La société se pourvoit en cassation, soutenant que l’exercice des libertés énoncées par l’article 10 de la CEDH peut être soumis à certaines restrictions ou sanctions prévues par la loi. La société reproche à la cour d’appel de ne pas avoir recherché si la sanction de la diffusion par un salarié, depuis sa messagerie professionnelle, d’images et propos au contenu stigmatisant et attentatoire à la dignité de la femme à l’adresse d’au moins un de ses subordonnés, n’était pas justifiée par la nature de la tâche à accomplir et proportionnée au but recherché. Elle fait également grief à l’arrêt de ne pas avoir déduit des articles 10 de la CEDH et L. 1121-1 du code du travail que le salarié jouit de sa liberté d’expression dans l’entreprise dans la limite de l’abus, et d’avoir retenu que les mails litigieux avaient un caractère privé, alors qu’ils avaient été émis depuis la messagerie professionnelle du salarié, à destination d’un des salariés de l’entreprise des tiers à celle-ci, de sorte qu’ils se rattachaient nécessairement à la vie professionnelle.

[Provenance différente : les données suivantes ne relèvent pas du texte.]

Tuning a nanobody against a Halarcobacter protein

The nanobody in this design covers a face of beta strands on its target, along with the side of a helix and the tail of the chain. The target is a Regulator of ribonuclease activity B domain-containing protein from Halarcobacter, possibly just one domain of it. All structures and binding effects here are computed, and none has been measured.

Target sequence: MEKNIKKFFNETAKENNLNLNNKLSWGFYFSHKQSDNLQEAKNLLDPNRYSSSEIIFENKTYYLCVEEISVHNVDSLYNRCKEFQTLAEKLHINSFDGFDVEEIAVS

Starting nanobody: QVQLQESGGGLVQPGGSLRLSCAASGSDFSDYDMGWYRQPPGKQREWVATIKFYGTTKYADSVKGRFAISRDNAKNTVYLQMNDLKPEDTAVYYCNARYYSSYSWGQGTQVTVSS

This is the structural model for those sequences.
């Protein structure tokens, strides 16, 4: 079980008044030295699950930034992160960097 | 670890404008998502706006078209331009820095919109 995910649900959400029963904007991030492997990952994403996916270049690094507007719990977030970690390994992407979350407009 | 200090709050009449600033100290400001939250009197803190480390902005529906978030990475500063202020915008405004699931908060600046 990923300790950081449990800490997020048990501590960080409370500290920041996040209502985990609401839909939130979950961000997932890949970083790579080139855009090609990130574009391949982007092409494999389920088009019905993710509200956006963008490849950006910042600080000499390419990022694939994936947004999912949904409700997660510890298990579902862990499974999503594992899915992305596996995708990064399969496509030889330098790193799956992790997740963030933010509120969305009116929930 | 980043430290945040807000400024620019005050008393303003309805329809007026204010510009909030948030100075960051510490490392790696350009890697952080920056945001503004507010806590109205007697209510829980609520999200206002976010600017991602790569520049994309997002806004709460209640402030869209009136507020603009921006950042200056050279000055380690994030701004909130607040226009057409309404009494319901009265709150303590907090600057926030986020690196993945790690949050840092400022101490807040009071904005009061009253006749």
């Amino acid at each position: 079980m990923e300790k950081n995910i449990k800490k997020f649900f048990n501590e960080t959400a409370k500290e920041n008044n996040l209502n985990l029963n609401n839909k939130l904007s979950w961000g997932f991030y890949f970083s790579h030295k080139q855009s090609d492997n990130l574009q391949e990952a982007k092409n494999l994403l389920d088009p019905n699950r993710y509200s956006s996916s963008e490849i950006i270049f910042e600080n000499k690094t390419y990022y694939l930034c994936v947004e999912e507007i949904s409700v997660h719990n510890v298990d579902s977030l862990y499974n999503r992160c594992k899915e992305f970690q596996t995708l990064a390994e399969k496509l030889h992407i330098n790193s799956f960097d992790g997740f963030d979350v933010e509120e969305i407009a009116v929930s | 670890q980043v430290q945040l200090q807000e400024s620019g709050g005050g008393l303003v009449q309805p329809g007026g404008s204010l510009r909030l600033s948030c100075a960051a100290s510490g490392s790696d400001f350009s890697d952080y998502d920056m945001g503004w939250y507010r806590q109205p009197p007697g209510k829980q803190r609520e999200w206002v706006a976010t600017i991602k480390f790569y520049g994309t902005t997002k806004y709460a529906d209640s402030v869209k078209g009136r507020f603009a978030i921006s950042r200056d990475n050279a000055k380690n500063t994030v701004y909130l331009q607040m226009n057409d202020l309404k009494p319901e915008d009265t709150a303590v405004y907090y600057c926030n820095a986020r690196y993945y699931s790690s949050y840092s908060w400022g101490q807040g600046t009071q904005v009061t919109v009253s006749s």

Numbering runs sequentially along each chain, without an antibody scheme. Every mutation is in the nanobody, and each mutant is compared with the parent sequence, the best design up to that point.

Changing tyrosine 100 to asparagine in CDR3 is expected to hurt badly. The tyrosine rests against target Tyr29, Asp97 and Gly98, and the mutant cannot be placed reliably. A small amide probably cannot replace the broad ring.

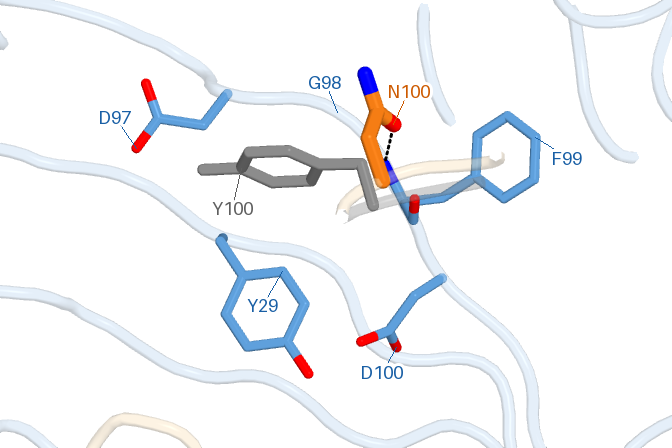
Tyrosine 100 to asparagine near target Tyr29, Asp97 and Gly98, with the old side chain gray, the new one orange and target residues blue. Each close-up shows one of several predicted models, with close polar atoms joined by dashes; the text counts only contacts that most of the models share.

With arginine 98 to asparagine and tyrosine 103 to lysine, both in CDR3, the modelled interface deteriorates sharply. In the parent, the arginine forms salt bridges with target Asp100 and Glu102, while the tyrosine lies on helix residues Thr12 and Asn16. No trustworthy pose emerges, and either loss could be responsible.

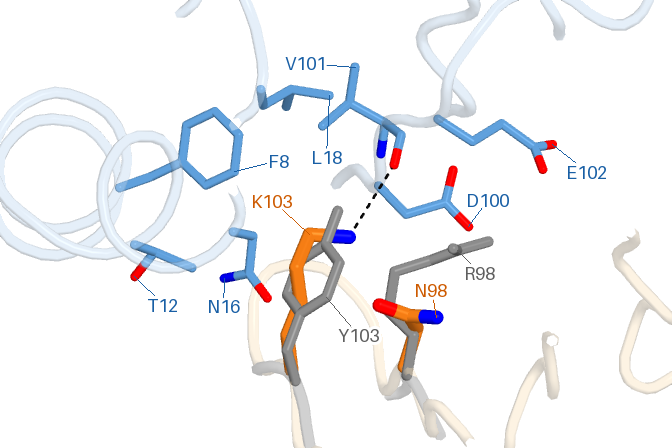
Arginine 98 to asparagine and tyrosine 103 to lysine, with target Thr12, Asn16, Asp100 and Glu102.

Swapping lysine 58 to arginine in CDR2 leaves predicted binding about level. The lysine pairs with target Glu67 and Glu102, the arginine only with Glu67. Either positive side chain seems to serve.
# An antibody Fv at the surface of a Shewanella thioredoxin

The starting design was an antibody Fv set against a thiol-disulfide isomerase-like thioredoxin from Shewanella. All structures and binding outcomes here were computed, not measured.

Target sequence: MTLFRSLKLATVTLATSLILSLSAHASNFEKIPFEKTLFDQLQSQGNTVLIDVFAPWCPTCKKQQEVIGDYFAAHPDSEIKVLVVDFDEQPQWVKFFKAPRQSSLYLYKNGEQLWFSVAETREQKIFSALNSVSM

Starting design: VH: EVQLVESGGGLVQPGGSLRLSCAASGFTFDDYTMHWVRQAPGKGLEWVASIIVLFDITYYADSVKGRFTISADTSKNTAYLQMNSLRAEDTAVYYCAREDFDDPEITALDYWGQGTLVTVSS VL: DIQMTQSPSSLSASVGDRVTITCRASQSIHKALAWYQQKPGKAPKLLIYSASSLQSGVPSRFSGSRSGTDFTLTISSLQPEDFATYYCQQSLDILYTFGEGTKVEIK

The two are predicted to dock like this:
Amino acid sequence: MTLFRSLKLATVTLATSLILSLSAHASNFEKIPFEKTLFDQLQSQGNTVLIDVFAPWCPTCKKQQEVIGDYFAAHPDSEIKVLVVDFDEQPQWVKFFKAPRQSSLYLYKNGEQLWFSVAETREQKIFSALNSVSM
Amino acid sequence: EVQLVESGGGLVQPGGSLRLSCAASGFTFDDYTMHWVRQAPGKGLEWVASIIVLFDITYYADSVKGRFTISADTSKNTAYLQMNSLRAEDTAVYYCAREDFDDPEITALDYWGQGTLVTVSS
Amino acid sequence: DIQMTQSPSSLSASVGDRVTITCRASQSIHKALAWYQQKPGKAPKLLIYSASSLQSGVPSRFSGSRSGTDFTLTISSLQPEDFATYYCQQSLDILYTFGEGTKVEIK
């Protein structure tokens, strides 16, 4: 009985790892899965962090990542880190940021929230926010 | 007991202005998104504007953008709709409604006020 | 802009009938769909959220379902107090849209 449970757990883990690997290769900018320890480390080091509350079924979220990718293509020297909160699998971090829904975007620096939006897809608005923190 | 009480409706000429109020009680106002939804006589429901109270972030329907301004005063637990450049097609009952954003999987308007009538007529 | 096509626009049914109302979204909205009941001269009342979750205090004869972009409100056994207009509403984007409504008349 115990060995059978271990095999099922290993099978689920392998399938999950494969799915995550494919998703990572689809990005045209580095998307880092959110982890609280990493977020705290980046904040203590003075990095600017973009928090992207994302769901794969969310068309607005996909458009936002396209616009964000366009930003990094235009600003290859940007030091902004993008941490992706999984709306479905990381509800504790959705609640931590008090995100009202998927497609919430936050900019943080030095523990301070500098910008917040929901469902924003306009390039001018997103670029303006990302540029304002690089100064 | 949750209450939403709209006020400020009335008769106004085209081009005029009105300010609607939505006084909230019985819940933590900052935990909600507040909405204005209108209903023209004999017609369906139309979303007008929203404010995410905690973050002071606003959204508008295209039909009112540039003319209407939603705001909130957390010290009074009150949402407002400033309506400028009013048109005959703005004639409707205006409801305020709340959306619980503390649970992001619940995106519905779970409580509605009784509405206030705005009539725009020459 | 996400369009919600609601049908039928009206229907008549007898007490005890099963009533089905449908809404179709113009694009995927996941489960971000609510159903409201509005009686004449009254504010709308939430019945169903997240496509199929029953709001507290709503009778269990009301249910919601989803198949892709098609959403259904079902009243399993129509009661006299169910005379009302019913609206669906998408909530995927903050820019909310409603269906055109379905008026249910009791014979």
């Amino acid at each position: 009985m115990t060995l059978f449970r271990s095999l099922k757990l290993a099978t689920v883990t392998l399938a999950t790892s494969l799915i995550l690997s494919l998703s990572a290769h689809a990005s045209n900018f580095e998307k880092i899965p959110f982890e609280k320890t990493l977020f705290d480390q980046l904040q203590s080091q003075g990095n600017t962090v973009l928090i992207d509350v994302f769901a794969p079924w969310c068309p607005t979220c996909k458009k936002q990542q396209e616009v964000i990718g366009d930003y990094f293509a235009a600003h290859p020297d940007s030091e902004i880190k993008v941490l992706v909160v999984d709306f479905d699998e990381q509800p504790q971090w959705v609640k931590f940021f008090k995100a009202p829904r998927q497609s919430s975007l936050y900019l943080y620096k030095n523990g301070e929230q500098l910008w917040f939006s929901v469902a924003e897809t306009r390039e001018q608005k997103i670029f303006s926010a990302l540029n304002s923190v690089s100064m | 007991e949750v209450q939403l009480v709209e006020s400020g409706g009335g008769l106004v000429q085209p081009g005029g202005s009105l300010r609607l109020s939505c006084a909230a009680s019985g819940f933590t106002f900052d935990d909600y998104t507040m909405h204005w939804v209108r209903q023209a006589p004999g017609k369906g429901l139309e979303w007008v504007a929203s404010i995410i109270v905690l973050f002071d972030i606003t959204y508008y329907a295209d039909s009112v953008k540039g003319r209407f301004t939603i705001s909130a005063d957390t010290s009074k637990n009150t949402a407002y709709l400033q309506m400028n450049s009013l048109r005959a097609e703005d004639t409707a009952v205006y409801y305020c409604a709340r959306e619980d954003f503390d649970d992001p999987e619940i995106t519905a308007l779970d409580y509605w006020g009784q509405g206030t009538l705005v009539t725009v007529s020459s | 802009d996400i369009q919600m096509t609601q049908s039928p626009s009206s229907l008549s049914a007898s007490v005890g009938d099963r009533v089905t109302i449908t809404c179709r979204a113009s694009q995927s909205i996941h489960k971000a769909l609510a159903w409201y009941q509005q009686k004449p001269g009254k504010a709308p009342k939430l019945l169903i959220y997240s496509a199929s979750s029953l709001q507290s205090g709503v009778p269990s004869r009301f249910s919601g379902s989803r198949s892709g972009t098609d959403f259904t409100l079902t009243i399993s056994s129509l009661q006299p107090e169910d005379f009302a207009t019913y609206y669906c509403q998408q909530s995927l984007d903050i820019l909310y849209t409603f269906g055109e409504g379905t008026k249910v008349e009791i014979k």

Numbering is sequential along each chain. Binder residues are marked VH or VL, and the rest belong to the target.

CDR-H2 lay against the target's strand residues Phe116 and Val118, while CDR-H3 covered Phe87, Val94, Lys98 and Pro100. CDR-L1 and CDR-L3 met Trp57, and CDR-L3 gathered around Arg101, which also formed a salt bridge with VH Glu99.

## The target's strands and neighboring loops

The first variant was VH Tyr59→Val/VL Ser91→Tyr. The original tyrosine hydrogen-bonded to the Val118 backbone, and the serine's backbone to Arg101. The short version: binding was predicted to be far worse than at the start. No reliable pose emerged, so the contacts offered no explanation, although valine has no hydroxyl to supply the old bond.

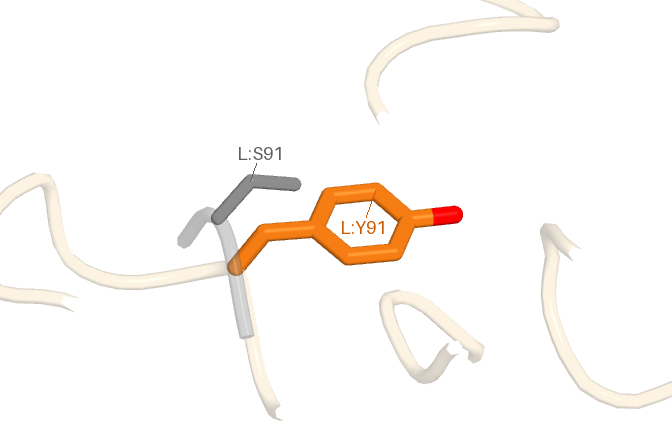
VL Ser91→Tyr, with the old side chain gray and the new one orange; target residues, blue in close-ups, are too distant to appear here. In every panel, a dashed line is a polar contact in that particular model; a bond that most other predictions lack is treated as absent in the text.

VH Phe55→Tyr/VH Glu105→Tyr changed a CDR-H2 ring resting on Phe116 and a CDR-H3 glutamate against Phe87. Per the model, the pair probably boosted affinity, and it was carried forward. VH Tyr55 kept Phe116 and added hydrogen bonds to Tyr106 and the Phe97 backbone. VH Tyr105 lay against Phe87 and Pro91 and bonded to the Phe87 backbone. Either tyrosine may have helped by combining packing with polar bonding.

La Cour de cassation rejette le pourvoi de l’employeur, confirmant ainsi la nullité du licenciement. En se fondant sur les articles 8 de la CEDH, 9 du Code civil, et L. 1121-1 du code du travail, elle considère que le salarié a droit, même au temps et lieu de travail, au respect de l’intimité de sa vie privée, qui implique le secret des correspondances. Dès lors, l’employeur ne saurait se fonder sur des messages personnels émis par le salarié au moyen d’un outil informatique mis à sa disposition pour son travail, dans un cadre strictement privé et sans rapport avec l’activité professionnelle, pour le sanctionner. De plus, elle rappelle qu’un motif tiré de la vie personnelle du salarié ne peut justifier, à moins qu’il ne constitue un manquement à une obligation de son contrat de travail, un licenciement disciplinaire. La cour considère alors que cette conversation étant de nature privée n’ayant pas vocation à être rendue publique, et ne constituant pas un manquement du salarié à l’une des obligations découlant de son contrat de travail, le licenciement encourt la nullité.

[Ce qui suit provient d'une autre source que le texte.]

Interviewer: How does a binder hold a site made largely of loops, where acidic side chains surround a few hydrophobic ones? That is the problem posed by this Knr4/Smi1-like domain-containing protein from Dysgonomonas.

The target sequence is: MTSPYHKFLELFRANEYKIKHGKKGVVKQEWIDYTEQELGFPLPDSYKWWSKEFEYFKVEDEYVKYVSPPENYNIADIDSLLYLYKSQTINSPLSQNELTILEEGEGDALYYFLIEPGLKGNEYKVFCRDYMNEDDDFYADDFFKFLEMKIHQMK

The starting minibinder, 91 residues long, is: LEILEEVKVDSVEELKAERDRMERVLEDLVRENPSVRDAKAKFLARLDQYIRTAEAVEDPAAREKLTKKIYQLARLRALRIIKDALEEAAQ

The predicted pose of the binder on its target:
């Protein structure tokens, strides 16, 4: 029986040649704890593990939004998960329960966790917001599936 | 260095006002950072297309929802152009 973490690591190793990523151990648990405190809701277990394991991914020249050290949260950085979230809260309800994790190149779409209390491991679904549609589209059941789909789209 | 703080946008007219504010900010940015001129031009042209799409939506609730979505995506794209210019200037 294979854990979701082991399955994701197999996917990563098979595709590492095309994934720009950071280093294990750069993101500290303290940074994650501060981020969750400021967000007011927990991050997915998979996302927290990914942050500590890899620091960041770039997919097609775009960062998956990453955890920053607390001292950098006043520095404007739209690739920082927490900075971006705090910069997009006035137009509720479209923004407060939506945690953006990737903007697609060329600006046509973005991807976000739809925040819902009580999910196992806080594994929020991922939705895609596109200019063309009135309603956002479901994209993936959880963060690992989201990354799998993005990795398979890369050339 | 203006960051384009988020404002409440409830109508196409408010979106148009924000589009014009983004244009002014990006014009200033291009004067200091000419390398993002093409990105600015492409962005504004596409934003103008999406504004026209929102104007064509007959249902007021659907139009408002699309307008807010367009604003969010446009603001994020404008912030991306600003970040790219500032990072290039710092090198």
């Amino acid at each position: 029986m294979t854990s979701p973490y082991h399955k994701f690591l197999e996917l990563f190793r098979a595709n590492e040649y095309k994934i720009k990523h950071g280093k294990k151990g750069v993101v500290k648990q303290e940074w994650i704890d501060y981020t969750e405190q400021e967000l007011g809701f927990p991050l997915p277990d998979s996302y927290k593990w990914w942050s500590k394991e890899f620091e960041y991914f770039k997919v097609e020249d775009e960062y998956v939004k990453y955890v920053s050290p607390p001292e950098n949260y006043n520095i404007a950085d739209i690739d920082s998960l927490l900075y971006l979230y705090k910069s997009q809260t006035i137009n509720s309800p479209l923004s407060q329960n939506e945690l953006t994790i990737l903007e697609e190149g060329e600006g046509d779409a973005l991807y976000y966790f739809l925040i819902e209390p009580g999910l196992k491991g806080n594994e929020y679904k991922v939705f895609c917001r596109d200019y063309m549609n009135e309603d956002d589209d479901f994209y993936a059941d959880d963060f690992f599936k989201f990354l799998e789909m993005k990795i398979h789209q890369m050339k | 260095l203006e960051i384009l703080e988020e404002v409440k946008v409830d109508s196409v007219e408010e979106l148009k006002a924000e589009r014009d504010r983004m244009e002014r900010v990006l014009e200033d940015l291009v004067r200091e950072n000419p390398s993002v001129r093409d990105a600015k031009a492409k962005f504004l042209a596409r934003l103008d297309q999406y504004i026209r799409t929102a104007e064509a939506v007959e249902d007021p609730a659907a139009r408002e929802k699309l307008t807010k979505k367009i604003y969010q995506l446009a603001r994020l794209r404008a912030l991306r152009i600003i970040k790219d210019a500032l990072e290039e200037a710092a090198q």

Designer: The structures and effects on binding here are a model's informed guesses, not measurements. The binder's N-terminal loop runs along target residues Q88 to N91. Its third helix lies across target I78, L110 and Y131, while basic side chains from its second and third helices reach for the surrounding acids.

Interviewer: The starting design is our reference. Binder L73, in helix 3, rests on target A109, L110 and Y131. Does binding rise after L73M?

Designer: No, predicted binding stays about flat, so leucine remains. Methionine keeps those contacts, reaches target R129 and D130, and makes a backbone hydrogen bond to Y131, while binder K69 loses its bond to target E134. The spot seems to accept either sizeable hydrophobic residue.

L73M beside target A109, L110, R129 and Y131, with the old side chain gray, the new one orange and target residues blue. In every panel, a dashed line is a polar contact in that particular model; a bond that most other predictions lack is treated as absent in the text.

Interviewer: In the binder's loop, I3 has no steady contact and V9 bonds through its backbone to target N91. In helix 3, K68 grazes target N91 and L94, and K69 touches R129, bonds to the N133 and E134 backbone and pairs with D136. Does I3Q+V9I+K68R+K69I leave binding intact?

Cette solution démontre la volonté accrue de la Cour de cassation de protéger l’intimité de la vie privée des salariés. C’est également que qu’avait déjà illustré un arrêt du 6 mars 2024 (n°22-11.016), dans lequel ce fondement a permis de priver de cause réelle et sérieuse un licenciement fondé sur des propos explicitement racistes et xénophobes envoyés par un salarié sur sa messagerie professionnelle.

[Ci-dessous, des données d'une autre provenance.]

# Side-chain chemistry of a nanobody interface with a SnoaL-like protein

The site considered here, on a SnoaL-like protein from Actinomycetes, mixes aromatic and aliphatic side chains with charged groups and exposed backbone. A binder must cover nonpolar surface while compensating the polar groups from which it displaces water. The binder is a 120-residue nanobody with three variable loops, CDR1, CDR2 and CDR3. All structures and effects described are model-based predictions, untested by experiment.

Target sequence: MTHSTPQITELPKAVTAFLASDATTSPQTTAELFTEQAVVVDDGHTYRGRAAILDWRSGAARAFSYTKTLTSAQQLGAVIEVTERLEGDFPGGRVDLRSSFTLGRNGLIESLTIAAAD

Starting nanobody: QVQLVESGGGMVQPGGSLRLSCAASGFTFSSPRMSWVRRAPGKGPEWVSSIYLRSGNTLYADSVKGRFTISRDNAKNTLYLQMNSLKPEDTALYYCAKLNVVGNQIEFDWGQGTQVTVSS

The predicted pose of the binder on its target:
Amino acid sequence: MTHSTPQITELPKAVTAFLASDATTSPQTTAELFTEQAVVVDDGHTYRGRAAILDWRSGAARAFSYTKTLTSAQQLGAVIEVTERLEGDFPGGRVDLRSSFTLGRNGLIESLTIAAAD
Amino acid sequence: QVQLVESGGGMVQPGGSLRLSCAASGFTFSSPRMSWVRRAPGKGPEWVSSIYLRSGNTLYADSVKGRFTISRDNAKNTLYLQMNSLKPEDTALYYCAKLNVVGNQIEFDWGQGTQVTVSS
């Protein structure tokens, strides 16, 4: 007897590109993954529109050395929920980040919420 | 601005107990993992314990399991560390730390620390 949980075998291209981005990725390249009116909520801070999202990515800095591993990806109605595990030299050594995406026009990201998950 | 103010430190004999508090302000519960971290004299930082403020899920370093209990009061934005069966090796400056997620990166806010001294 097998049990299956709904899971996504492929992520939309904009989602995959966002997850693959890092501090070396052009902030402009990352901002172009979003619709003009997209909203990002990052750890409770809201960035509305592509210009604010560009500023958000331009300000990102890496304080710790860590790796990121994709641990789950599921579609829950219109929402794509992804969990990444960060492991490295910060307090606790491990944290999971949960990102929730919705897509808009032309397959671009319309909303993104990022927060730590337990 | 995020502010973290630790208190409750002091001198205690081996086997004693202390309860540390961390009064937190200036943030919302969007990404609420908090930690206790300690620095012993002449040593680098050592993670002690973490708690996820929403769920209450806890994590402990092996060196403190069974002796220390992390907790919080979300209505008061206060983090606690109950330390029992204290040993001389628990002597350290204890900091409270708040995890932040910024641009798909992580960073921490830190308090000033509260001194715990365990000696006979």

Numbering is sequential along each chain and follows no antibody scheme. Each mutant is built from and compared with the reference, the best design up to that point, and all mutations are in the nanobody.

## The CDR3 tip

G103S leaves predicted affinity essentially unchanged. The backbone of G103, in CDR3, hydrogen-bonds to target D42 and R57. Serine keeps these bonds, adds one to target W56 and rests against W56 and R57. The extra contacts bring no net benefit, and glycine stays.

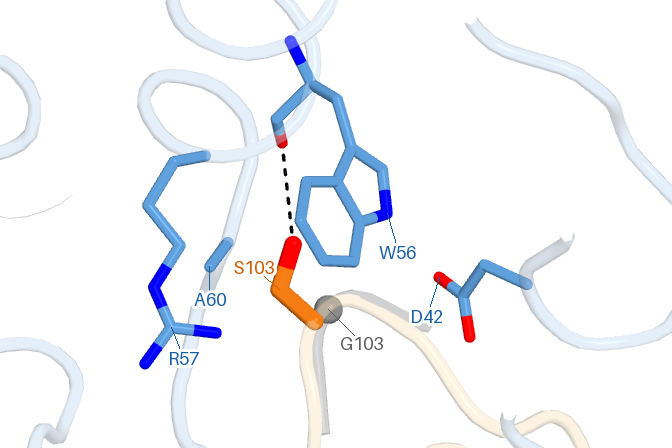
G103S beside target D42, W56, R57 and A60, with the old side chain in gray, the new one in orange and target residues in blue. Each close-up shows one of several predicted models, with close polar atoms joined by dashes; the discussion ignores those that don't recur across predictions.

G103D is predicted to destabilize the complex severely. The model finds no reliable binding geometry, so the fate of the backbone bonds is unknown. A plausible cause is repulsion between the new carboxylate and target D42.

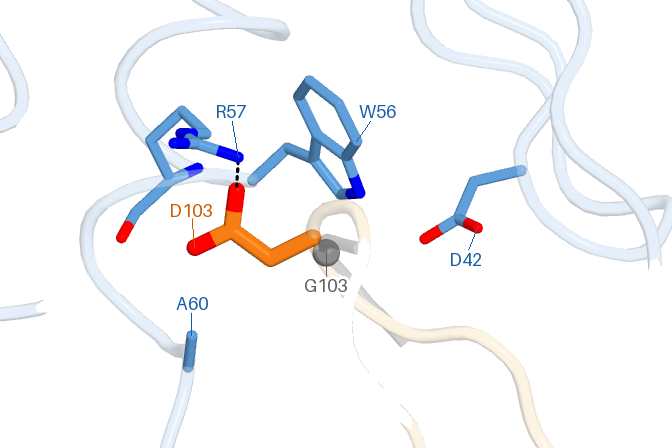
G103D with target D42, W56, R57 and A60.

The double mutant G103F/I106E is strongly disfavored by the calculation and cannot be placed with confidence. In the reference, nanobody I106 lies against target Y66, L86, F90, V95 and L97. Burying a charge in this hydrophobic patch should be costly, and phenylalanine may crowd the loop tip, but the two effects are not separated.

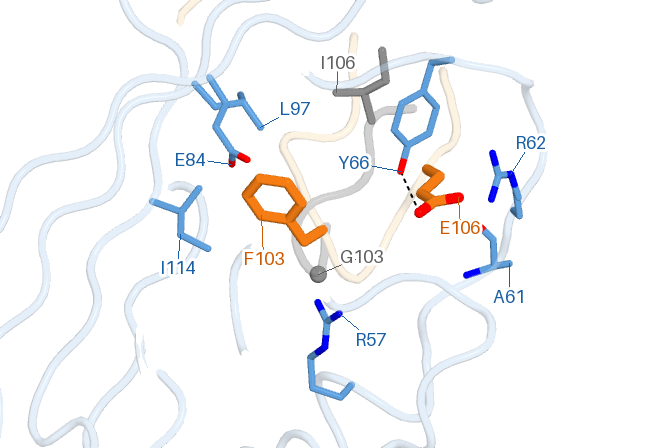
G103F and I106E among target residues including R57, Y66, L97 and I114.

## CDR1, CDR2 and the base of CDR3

La solution aurait inévitablement été différente si le salarié avait tenu de tels propos publiquement dans l’entreprise en présence d’autres salariés qui s’en seraient plaints (Cass. Soc 8 nov. 2023 n°22-19.049).
La jurisprudence se montre très protectrice des conversations privées, quand bien même celles-ci seraient issues de la messagerie professionnelle du salarié, et ne semble accorder qu’une faible importance au contenu des propos litigieux : malgré leur caractère sexiste et dégradant, le seul fait que cette conversation ait été privée la place en dehors du pouvoir disciplinaire de l’employeur, et ne peut justifier un licenciement.